• _What the task asks_
With both ends included, transcribe exactly the records below from their first line to the line that contains "Folding the sequences".

• _Exercise data_
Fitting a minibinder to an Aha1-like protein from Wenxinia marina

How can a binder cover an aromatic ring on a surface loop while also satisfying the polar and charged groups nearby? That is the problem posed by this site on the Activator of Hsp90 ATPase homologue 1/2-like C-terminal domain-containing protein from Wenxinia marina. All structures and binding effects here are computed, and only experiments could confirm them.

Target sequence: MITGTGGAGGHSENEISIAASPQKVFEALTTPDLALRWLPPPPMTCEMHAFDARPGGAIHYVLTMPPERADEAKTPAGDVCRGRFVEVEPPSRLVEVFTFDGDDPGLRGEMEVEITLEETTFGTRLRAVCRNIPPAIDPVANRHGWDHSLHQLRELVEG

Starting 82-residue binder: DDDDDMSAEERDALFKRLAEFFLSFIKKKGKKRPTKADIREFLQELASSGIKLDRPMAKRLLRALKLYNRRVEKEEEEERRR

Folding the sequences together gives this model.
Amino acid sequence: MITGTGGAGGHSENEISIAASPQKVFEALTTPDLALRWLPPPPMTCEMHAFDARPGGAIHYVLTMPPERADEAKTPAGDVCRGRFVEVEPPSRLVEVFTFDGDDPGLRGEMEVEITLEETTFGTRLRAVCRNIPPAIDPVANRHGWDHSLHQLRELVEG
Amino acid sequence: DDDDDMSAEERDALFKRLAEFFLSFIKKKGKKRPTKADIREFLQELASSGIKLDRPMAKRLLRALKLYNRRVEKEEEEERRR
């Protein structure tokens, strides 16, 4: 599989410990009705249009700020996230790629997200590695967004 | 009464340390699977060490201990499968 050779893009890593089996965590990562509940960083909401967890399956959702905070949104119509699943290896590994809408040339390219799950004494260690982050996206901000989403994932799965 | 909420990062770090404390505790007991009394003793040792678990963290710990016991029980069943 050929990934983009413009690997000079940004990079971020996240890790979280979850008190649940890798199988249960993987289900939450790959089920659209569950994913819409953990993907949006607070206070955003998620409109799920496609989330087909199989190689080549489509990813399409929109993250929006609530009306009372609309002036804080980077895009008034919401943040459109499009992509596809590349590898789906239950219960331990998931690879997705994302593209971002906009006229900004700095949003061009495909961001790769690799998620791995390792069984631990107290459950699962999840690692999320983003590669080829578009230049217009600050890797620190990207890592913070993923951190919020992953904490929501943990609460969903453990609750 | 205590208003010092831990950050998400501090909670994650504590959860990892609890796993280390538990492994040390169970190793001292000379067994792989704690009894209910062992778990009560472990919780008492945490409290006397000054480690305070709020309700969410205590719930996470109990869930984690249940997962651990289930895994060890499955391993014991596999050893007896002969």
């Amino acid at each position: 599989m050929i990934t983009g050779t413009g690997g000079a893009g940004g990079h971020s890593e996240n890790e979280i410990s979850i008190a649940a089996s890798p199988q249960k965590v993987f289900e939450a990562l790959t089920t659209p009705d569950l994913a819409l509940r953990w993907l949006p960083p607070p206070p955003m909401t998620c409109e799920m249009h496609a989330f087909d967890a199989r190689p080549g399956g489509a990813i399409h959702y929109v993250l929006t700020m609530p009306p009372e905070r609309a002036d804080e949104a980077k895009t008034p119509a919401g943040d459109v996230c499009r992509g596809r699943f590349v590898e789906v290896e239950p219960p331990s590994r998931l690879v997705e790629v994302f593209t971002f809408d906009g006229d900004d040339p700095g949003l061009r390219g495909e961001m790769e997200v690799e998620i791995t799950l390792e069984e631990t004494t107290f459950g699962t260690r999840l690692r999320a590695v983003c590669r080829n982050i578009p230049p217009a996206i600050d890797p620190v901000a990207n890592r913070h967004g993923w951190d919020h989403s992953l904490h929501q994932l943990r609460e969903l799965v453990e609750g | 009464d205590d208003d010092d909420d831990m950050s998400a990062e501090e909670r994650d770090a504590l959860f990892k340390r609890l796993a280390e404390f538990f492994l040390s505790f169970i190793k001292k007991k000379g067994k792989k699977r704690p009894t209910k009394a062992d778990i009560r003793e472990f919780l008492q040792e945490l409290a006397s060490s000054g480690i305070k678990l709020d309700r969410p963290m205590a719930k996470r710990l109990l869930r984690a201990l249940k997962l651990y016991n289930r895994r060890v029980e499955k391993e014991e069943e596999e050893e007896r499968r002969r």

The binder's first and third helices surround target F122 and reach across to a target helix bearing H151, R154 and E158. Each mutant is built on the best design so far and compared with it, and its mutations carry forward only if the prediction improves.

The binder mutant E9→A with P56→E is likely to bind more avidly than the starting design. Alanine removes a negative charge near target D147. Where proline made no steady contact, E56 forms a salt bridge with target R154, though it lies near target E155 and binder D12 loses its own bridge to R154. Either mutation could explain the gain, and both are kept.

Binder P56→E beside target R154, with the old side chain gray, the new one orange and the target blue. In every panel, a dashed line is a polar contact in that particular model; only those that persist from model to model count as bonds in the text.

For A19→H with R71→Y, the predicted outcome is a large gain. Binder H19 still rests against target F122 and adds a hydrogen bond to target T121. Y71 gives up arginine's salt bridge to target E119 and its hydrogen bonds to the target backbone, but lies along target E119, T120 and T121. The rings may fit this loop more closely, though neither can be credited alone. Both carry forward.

• _Your response_
Fitting a minibinder to an Aha1-like protein from Wenxinia marina

How can a binder cover an aromatic ring on a surface loop while also satisfying the polar and charged groups nearby? That is the problem posed by this site on the Activator of Hsp90 ATPase homologue 1/2-like C-terminal domain-containing protein from Wenxinia marina. All structures and binding effects here are computed, and only experiments could confirm them.

Target sequence: MITGTGGAGGHSENEISIAASPQKVFEALTTPDLALRWLPPPPMTCEMHAFDARPGGAIHYVLTMPPERADEAKTPAGDVCRGRFVEVEPPSRLVEVFTFDGDDPGLRGEMEVEITLEETTFGTRLRAVCRNIPPAIDPVANRHGWDHSLHQLRELVEG

Starting 82-residue binder: DDDDDMSAEERDALFKRLAEFFLSFIKKKGKKRPTKADIREFLQELASSGIKLDRPMAKRLLRALKLYNRRVEKEEEEERRR

Folding the sequences together gives this model.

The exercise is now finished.